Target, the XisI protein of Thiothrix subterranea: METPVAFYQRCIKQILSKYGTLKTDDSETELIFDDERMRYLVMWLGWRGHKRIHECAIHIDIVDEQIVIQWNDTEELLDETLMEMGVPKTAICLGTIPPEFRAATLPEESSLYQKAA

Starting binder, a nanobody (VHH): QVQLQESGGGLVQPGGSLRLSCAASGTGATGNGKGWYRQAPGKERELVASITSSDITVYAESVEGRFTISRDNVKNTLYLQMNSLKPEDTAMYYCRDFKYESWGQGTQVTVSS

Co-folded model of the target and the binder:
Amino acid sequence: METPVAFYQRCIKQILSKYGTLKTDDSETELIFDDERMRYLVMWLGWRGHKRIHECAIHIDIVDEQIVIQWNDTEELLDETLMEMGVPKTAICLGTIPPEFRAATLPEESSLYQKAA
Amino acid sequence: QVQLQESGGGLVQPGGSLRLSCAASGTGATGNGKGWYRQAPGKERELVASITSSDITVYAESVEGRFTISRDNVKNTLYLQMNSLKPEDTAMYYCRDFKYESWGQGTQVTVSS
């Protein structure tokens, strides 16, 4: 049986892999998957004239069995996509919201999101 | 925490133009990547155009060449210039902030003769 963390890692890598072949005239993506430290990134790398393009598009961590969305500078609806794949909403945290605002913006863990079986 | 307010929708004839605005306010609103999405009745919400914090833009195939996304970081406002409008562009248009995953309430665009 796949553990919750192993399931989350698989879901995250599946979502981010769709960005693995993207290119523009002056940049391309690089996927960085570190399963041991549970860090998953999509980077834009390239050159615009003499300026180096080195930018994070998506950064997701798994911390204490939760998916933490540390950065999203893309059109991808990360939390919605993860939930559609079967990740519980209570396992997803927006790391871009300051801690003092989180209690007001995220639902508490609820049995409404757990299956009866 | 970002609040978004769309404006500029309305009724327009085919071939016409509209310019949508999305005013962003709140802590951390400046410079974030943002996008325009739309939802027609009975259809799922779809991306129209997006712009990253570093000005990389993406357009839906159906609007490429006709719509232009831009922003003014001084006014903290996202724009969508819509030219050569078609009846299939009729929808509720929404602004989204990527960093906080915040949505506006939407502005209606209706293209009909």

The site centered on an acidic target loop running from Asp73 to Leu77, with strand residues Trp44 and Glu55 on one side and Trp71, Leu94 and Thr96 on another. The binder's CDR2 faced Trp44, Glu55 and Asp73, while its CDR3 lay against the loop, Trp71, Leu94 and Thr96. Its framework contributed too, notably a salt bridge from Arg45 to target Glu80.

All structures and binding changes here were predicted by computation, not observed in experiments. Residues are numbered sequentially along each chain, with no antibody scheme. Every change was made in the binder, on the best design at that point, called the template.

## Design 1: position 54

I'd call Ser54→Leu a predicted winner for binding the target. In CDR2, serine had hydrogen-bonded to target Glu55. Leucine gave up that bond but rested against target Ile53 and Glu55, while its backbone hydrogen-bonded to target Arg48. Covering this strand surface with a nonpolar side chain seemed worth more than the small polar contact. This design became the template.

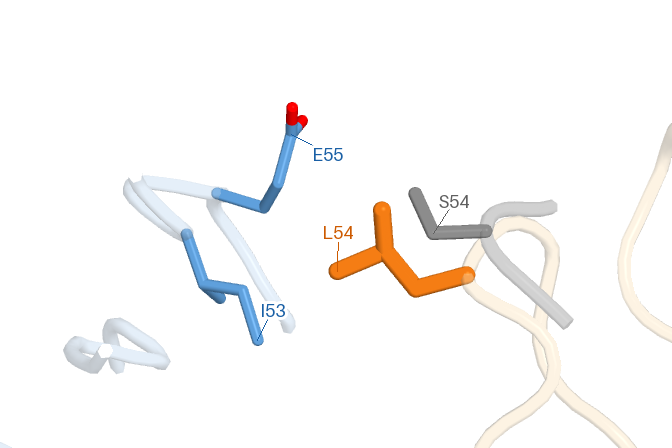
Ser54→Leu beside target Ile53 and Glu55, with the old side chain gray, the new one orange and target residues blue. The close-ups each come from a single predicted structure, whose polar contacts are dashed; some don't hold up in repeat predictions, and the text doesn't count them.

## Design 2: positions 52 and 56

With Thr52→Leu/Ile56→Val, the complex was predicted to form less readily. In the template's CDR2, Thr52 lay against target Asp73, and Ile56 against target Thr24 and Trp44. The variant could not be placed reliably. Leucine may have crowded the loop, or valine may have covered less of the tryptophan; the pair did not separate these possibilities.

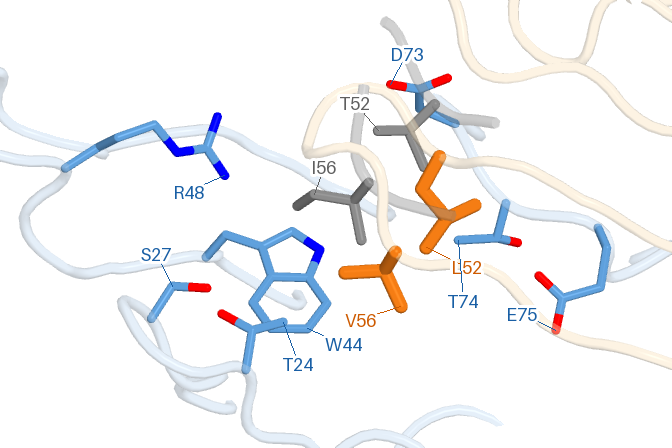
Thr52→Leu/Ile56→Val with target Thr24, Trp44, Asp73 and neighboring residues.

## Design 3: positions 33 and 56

● ● ● ● ● ● ●

Work required :: Please provide nothing but the number of lines in the records that hold the string "QVQLQESGGGLVQPGGSLRLSCAASGTGATGNGKGWYRQAPGKERELVASITSSDITVYAESVEGRFTISRDNVKNTLYLQMNSLKPEDTAMYYCRDFKYESWGQGTQVTVSS".

Exercise output :: 2